For additional information on the mechanics of the Proposed Transactions, please refer to the Registration Statement filed by GEO with the SEC on July 19, 2022, including the preliminary prospectus forming part thereto, relating to the exchange offers and consent solicitations for certain of its outstanding debt securities.
The exchange offers and consent solicitations described in the Registration Statement are made only by and pursuant to the terms and subject to the conditions set forth in the prospectus, which forms a part of the Registration Statement, and the information in this news release is qualified by reference to such prospectus and the Registration Statement. This news release is for informational purposes only and does not constitute an offer to purchase or a solicitation of an offer to buy any securities, nor shall there be any sale of securities in any state or jurisdiction in which such offer or solicitation or sale would be unlawful.
About The GEO Group
The GEO Group, Inc. (NYSE: GEO) is a leading diversified government service provider, specializing in design, financing, development, and support services for secure facilities, processing centers, and community reentry centers in the United States, Australia, South Africa, and the United Kingdom. GEO’s diversified services include enhanced in-custody rehabilitation and post-release support through the award-winning GEO Continuum of Care®, secure transportation, electronic monitoring, community-based programs, and correctional health and mental health care. GEO’s worldwide operations include the ownership and/or delivery of support services for 103 facilities totaling approximately 83,000 beds, including idle facilities and projects under development, with a workforce of up to approximately 18,000 employees.
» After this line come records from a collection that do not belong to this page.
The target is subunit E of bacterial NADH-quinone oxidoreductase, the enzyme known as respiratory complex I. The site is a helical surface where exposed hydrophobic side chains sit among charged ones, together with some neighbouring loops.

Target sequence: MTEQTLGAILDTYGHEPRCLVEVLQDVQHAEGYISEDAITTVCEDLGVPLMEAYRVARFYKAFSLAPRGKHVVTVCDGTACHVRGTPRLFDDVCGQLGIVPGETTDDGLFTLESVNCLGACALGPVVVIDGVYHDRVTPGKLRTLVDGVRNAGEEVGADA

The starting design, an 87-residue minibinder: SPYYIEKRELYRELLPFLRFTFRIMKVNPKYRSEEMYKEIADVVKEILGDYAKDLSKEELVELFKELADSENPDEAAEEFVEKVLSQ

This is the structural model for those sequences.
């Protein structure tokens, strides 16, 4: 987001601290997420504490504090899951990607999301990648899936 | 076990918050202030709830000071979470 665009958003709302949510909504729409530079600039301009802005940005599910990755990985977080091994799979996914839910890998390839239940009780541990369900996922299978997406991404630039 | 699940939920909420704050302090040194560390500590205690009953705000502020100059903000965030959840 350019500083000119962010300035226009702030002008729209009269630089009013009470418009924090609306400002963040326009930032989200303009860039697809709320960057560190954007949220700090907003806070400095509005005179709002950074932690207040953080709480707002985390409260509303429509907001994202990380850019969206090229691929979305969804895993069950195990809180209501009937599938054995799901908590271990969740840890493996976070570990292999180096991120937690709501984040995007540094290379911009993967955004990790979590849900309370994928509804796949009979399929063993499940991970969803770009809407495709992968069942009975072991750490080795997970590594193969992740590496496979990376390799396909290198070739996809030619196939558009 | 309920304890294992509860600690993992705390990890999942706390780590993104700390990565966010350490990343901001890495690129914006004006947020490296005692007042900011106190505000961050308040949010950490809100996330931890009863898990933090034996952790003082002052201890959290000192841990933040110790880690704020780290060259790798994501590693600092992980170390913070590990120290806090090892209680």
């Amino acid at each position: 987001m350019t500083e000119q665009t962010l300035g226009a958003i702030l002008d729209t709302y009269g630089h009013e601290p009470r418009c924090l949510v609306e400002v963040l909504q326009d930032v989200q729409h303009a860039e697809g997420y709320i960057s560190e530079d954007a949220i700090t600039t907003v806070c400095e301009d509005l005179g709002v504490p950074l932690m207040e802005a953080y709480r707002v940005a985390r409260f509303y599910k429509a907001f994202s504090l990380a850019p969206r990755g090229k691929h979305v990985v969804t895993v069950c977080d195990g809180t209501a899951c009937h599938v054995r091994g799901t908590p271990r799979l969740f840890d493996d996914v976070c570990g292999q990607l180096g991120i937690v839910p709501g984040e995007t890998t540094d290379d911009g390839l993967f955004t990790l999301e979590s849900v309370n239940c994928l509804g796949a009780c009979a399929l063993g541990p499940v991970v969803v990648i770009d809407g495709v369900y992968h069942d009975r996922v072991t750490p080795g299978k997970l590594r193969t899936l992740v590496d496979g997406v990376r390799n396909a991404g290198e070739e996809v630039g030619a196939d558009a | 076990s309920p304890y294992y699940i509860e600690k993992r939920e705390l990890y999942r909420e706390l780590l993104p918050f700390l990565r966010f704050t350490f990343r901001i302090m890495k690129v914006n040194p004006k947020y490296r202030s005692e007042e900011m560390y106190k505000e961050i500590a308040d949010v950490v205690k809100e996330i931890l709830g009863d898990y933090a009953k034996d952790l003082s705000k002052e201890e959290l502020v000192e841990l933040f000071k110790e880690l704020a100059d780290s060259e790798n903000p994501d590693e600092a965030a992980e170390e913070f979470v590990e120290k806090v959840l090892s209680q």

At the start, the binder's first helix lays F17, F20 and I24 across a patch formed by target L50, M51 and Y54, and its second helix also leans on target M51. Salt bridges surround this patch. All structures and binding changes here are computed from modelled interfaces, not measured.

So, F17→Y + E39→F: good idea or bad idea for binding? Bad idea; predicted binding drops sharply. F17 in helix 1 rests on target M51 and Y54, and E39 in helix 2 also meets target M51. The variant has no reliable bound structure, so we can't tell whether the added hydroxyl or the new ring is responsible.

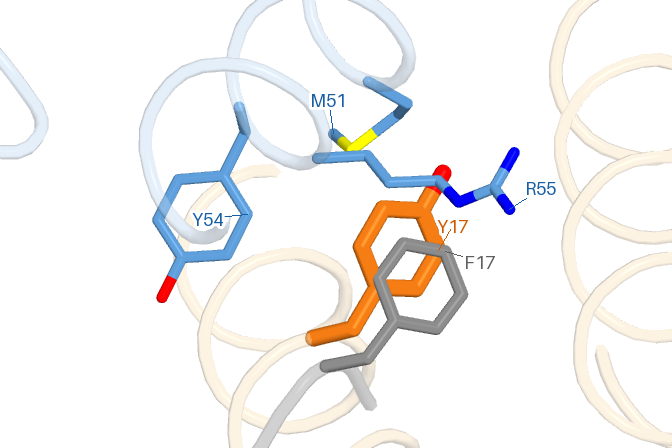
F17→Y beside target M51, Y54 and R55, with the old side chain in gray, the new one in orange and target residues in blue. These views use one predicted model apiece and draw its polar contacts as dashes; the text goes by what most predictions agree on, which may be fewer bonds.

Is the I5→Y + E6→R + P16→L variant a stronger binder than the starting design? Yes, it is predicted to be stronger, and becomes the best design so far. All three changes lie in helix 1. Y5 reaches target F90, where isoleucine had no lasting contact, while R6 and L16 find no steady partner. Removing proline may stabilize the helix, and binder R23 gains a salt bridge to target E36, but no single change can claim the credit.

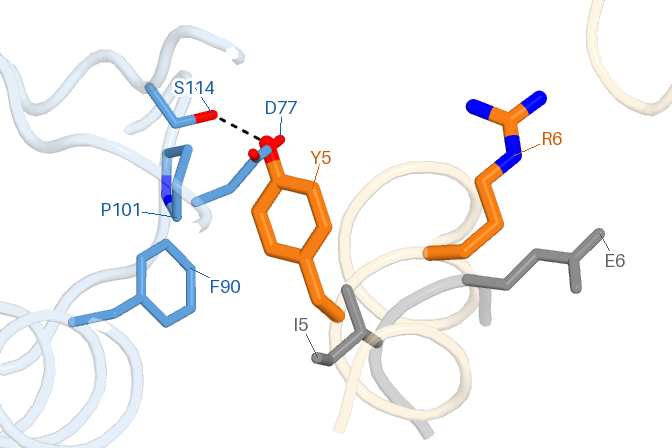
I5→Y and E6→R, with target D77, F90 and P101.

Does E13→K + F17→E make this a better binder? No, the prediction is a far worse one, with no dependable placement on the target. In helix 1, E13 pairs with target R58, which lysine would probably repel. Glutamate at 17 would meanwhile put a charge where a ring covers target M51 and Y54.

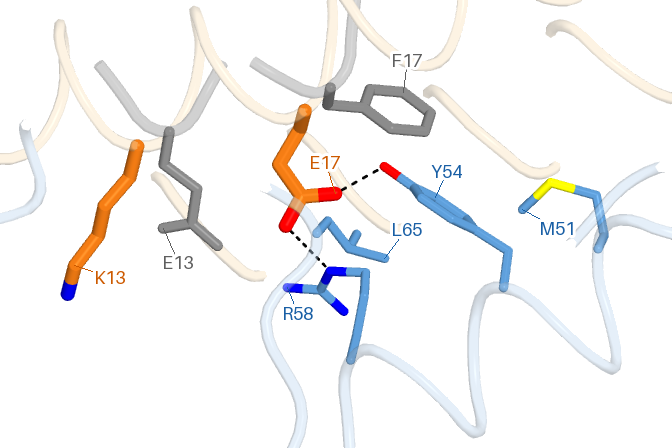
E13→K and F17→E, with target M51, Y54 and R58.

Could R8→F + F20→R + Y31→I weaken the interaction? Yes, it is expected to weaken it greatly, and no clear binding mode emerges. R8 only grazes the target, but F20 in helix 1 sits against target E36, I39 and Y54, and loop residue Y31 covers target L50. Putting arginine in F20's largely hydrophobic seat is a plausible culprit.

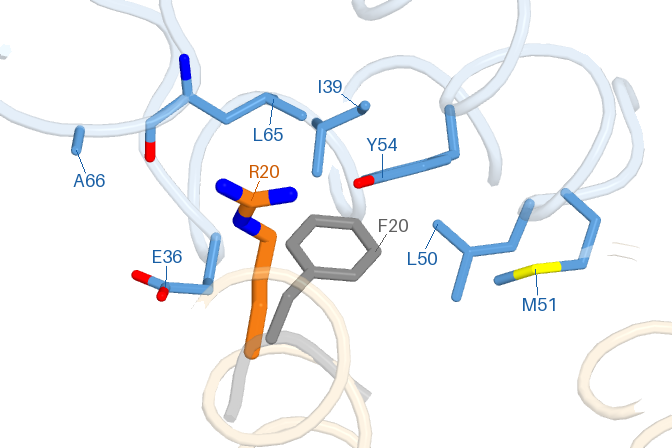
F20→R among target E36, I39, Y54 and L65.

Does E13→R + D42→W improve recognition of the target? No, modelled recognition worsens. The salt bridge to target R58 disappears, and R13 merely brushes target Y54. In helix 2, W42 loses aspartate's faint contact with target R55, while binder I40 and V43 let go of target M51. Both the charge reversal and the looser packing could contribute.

Use of forward-looking statements
This news release may contain “forward-looking statements” within the meaning of Section 21E of the Securities Exchange Act of 1934, as amended, and the U.S. Private Securities Litigation Reform Act of 1995. Readers are cautioned not to place undue reliance on these forward-looking statements and any such forward-looking statements are qualified in their entirety by reference to the following cautionary statements. All forward-looking statements speak only as of the date of this news release and are based on current expectations and involve a number of assumptions, risks and uncertainties that could cause the actual results to differ materially from such forward-looking statements, including our ability to successfully consummate the Proposed Transactions on the anticipated timeline or at all. Readers are strongly encouraged to read the full cautionary statements contained in GEO’s filings with the SEC, including the risk factors set forth in the Registration Statement on Form S-4, including a prospectus and consent solicitation statement forming a part thereof, which is subject to change, the Company has filed with the SEC. GEO disclaims any obligation to update or revise any forward-looking statements.